[Supplied records Boundary: Start]

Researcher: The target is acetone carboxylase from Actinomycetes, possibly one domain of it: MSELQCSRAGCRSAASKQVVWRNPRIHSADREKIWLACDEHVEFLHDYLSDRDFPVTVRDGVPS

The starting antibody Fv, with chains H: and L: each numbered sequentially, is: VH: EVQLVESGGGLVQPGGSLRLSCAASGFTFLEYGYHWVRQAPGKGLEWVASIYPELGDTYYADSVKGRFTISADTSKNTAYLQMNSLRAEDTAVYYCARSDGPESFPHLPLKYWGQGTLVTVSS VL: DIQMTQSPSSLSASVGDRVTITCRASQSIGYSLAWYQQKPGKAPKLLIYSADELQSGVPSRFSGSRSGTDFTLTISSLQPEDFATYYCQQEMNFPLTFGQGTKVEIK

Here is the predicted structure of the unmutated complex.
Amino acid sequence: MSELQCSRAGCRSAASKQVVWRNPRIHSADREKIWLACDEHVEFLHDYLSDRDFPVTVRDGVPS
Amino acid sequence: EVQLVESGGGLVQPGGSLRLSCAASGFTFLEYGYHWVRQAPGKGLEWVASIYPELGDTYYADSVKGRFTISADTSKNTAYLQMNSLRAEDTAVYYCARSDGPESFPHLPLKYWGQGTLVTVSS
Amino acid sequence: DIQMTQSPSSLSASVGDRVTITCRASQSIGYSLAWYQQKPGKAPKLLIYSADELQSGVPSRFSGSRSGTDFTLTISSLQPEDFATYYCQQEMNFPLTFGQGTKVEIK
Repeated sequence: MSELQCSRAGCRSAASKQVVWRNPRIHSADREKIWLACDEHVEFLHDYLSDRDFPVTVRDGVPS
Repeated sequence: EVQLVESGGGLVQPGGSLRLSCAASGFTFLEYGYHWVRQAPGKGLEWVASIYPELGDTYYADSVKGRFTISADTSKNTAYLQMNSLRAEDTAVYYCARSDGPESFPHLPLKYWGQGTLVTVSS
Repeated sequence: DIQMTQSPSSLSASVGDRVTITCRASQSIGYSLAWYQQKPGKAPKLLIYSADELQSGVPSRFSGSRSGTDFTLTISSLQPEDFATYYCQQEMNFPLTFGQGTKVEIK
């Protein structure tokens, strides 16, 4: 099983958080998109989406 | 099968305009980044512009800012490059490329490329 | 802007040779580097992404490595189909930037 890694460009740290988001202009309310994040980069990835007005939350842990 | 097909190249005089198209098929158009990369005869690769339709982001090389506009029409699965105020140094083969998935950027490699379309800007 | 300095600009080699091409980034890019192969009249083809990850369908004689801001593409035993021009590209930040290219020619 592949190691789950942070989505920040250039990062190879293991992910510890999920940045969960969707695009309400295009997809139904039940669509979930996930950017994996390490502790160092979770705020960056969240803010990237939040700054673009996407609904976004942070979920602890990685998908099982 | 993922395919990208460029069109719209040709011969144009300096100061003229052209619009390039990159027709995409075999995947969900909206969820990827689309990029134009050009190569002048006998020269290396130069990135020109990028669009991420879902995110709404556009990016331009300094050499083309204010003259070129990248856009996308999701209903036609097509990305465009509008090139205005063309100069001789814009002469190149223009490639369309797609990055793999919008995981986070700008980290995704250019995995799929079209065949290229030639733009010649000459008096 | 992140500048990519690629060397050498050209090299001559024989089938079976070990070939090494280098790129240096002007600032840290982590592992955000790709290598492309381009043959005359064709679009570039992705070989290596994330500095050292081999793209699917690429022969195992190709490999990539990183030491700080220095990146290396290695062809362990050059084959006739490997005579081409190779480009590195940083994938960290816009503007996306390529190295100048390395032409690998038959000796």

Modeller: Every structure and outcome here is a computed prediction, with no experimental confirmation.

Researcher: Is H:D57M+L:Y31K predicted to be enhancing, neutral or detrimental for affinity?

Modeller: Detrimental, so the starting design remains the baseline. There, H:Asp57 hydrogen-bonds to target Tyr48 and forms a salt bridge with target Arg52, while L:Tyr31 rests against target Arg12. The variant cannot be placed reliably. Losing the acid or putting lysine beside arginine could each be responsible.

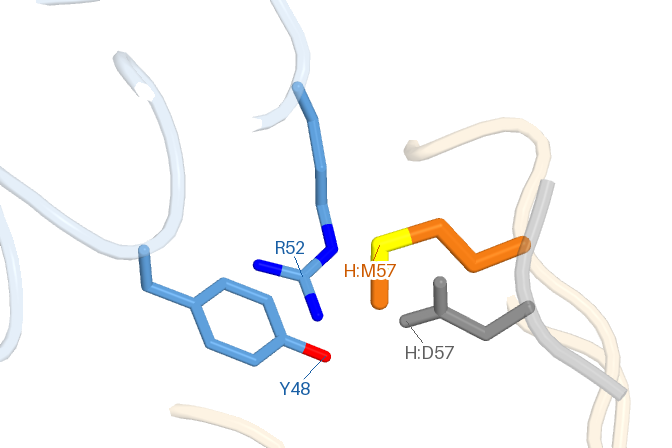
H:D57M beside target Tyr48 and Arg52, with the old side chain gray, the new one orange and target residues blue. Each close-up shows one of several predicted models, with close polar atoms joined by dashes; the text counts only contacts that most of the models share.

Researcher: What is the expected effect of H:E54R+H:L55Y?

[Supplied records Boundary: End]

Work required:
Reproduce each line above that contains "Researcher".

Exercise answer:
Researcher: The target is acetone carboxylase from Actinomycetes, possibly one domain of it: MSELQCSRAGCRSAASKQVVWRNPRIHSADREKIWLACDEHVEFLHDYLSDRDFPVTVRDGVPS
Researcher: Is H:D57M+L:Y31K predicted to be enhancing, neutral or detrimental for affinity?
Researcher: What is the expected effect of H:E54R+H:L55Y?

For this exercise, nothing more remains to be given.